### Action item
Copy out every line of the records where the string "family" occurs.

### Provided data
============================================================

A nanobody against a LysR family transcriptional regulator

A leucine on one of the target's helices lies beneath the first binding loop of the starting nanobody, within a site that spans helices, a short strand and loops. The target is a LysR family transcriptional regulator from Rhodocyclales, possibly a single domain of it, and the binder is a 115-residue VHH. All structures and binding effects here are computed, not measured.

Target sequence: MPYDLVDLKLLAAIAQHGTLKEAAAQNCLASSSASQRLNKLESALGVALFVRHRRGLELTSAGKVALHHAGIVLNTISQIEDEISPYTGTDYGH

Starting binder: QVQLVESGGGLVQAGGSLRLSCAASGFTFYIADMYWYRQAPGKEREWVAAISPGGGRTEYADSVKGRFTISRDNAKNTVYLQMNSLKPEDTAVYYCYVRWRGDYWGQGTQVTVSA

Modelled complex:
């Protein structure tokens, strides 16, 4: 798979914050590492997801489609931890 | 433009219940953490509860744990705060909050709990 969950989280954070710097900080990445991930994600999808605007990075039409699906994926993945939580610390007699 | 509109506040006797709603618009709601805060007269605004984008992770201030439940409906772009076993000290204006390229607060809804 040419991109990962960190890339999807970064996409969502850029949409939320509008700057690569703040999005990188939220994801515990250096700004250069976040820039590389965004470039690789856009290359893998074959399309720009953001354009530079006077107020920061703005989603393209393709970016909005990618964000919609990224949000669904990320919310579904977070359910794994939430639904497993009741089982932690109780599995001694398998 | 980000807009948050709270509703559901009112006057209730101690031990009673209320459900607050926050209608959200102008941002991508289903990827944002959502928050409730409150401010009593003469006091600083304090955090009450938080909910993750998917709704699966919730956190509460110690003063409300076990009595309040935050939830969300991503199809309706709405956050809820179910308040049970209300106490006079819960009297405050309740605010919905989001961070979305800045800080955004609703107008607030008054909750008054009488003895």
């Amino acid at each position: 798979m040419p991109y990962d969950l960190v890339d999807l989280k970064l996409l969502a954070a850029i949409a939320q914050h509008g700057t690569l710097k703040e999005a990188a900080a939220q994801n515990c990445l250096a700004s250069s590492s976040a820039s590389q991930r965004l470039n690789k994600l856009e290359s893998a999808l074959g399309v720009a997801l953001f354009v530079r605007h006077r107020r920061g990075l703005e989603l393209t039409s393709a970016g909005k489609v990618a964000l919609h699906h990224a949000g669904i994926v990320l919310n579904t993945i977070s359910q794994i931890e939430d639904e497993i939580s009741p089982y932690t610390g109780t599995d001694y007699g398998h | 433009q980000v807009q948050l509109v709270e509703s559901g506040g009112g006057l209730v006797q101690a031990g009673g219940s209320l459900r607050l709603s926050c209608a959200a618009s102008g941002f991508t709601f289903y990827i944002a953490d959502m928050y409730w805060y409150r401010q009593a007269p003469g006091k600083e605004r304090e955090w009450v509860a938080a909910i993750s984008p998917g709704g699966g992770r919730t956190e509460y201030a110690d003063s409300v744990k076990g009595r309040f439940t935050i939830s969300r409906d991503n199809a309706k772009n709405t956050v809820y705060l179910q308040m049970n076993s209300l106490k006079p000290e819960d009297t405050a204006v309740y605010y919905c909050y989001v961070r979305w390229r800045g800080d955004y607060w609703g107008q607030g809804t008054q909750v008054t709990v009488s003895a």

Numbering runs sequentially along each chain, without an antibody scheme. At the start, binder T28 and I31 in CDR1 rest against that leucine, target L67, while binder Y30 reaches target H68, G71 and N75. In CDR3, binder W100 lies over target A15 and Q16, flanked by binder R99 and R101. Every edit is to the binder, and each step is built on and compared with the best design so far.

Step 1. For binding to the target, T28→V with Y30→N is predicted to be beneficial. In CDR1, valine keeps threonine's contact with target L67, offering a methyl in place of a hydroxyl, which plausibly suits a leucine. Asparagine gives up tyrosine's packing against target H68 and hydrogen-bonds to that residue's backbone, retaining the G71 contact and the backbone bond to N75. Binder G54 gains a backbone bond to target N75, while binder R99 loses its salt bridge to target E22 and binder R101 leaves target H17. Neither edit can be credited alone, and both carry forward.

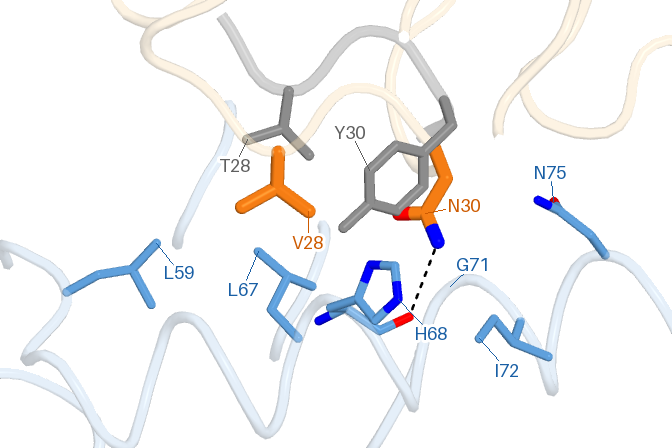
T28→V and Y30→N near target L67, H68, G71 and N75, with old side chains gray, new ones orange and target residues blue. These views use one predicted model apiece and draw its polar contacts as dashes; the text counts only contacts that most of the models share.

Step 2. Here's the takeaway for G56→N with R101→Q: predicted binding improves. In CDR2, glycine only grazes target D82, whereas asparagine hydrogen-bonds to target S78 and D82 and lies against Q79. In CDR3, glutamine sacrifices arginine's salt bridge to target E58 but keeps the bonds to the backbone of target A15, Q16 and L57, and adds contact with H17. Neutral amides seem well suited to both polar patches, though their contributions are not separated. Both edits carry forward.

============================================================

### Output for this exercise
A nanobody against a LysR family transcriptional regulator
A leucine on one of the target's helices lies beneath the first binding loop of the starting nanobody, within a site that spans helices, a short strand and loops. The target is a LysR family transcriptional regulator from Rhodocyclales, possibly a single domain of it, and the binder is a 115-residue VHH. All structures and binding effects here are computed, not measured.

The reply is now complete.